───── STORED DATA
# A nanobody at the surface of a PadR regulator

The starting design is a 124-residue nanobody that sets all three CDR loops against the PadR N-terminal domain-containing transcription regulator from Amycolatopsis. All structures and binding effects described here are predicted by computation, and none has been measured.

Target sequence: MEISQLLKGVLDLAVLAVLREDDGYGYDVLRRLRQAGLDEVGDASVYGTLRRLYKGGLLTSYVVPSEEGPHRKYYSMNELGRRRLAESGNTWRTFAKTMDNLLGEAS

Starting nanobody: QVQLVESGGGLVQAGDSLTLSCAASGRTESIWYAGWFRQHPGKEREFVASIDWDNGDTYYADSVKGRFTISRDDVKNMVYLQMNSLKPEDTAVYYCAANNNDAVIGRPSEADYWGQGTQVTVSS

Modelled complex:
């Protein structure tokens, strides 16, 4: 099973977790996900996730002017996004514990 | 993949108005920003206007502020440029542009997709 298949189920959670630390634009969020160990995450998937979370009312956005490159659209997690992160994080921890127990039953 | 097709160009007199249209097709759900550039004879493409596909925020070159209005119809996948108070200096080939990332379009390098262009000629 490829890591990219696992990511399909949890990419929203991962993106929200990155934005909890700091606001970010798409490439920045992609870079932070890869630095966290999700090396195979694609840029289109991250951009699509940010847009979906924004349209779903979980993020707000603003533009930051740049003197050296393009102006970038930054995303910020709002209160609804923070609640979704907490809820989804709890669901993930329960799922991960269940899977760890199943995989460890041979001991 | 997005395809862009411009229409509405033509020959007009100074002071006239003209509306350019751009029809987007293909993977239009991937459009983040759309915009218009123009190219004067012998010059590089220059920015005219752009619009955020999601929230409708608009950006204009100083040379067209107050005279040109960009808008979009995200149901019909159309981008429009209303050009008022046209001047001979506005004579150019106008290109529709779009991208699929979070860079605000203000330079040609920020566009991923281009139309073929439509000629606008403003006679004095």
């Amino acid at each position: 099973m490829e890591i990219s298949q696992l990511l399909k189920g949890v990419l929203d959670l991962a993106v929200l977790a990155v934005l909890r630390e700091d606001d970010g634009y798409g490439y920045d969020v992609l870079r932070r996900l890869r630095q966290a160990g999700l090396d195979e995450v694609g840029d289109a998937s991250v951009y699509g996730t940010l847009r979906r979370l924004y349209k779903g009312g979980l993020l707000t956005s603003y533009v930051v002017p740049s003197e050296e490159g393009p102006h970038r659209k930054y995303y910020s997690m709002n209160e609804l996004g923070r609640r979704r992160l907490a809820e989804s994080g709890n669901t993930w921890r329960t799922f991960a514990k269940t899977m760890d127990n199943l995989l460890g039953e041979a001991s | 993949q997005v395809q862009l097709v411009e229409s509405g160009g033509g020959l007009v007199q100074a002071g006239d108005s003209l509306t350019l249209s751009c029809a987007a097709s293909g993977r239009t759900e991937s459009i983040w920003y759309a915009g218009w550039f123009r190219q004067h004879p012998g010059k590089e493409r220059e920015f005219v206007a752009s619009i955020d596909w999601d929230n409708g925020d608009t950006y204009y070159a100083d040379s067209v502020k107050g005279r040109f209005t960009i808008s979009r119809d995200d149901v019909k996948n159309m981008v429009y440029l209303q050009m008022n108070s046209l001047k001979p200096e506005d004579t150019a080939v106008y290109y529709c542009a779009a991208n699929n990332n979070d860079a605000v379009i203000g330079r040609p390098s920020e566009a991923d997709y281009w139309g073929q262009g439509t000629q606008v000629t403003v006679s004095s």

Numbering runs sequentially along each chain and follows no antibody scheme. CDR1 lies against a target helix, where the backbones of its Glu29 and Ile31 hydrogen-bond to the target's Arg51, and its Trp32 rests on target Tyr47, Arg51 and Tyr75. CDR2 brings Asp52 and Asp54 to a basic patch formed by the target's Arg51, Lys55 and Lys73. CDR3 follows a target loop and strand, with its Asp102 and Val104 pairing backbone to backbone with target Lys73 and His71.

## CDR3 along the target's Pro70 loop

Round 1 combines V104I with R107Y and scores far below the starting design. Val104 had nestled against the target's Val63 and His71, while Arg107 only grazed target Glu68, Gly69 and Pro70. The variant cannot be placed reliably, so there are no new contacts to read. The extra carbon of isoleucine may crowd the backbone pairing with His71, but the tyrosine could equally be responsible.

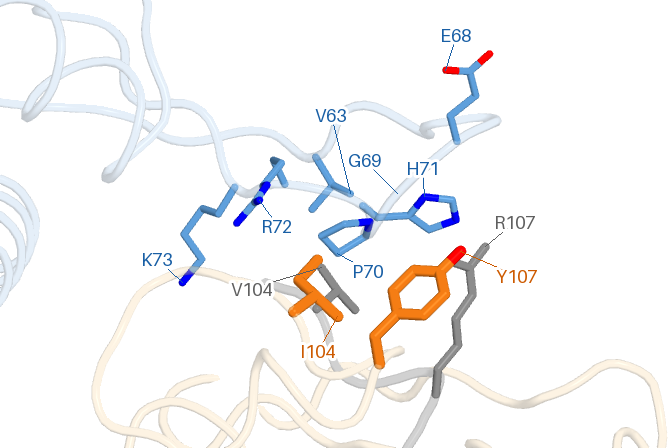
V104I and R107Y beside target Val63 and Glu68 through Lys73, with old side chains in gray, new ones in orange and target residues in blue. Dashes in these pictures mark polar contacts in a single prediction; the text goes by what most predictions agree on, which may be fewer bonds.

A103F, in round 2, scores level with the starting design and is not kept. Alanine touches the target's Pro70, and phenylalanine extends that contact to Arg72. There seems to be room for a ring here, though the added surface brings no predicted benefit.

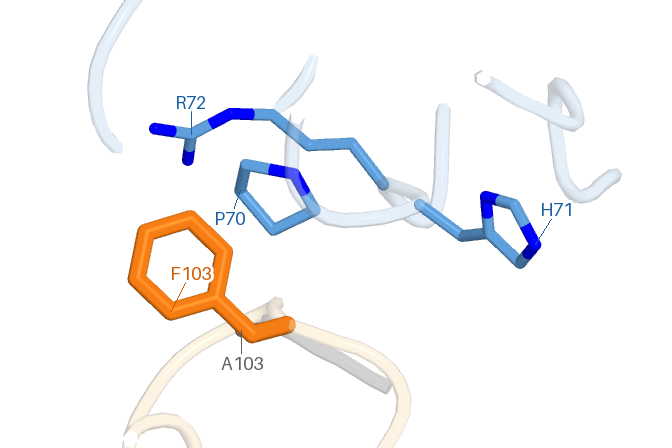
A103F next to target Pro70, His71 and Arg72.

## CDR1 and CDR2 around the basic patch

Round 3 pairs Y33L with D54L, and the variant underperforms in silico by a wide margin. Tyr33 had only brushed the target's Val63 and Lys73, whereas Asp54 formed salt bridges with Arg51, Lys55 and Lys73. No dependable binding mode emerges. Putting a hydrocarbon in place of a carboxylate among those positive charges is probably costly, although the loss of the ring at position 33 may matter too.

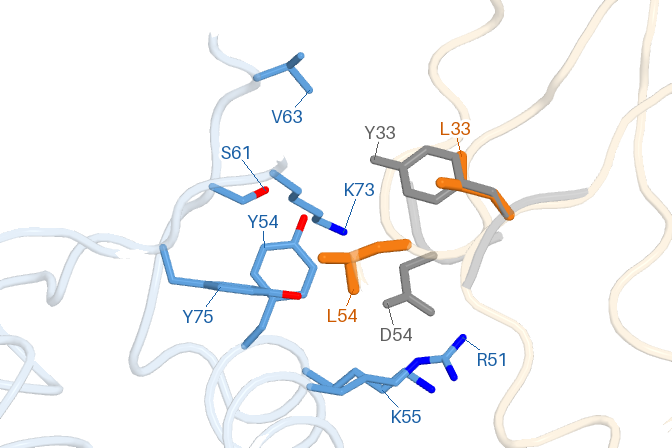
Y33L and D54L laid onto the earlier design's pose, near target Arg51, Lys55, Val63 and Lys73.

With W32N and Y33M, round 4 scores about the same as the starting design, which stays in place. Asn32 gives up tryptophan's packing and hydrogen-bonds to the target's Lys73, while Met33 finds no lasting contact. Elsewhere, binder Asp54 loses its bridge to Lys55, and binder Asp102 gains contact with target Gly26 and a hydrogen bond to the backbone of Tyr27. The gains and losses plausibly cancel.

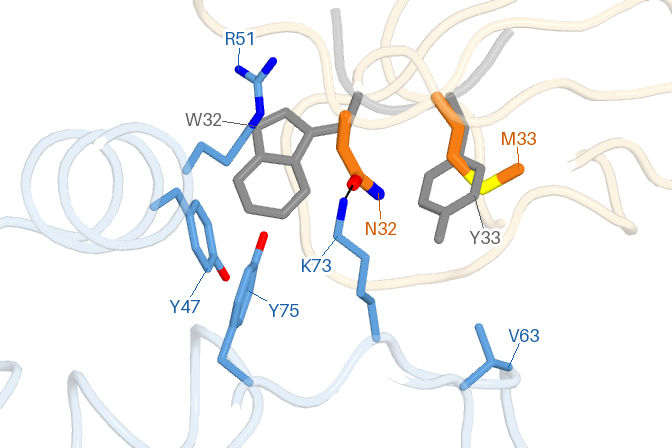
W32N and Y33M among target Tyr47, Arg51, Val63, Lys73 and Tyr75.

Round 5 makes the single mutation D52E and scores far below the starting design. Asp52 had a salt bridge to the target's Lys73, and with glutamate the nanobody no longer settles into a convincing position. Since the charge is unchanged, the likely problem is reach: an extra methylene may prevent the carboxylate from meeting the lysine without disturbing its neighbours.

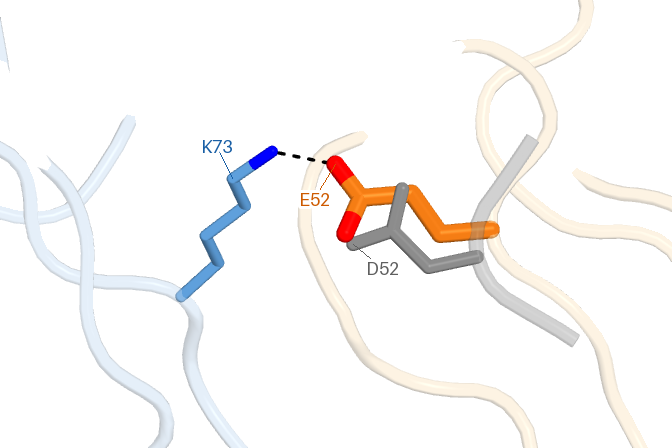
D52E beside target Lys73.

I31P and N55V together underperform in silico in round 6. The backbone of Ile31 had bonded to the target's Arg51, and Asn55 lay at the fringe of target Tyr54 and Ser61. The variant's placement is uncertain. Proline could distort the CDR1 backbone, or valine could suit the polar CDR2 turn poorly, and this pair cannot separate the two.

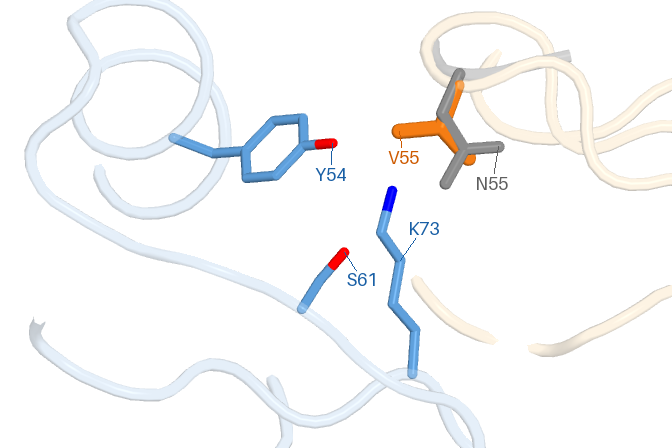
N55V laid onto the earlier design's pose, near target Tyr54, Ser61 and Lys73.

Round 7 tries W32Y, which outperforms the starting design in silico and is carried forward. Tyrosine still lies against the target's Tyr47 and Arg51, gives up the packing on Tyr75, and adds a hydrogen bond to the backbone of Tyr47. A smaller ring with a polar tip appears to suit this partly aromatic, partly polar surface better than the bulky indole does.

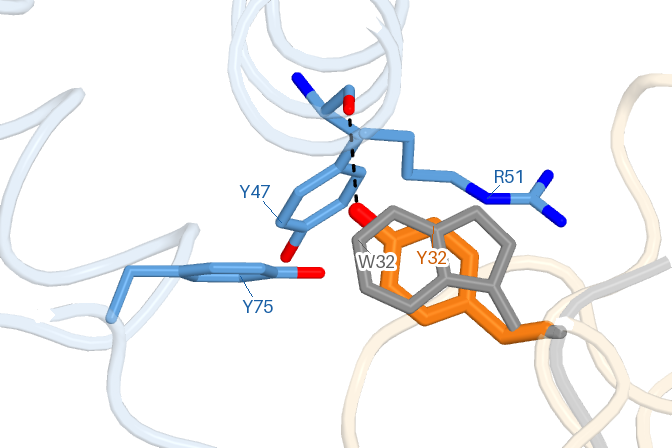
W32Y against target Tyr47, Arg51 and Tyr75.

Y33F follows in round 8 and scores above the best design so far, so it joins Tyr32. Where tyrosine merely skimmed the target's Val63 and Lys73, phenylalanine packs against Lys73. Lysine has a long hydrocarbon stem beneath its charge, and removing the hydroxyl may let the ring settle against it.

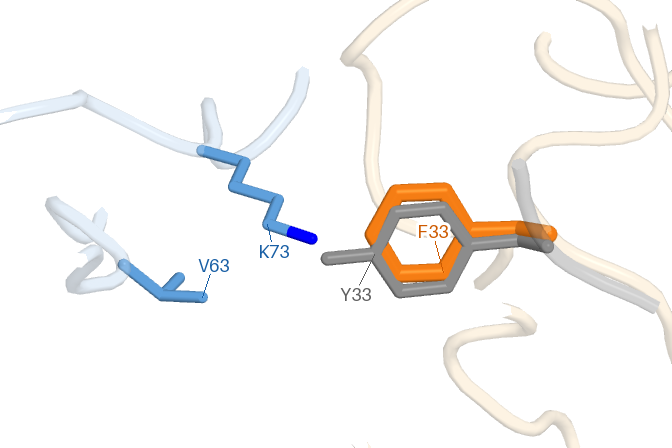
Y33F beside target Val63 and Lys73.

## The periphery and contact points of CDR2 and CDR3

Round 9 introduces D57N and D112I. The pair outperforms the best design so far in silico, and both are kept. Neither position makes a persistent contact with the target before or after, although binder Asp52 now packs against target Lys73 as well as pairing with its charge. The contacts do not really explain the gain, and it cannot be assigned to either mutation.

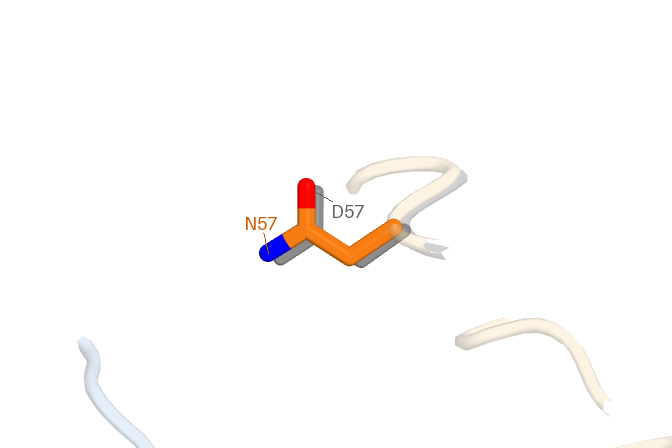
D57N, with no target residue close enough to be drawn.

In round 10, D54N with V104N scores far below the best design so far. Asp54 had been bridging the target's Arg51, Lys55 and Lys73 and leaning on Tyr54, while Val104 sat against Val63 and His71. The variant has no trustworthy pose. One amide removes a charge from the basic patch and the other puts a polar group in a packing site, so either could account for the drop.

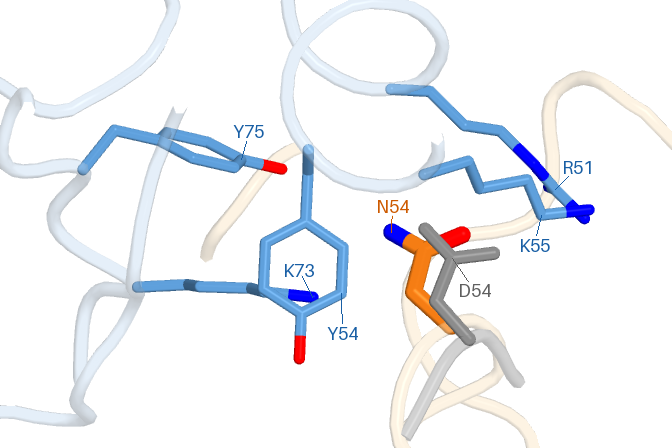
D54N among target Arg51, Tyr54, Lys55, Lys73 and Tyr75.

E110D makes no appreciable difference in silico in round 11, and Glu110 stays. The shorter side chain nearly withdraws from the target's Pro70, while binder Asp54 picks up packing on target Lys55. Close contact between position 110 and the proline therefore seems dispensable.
──────────
◆ REQUIREMENT
Leave the pictures out, and transcribe exactly the lines above starting at the one that contains "Round 5 makes" and ending at the one that contains "D52E beside target Lys73.".

◆ SOLUTION
Round 5 makes the single mutation D52E and scores far below the starting design. Asp52 had a salt bridge to the target's Lys73, and with glutamate the nanobody no longer settles into a convincing position. Since the charge is unchanged, the likely problem is reach: an extra methylene may prevent the carboxylate from meeting the lysine without disturbing its neighbours.

D52E beside target Lys73.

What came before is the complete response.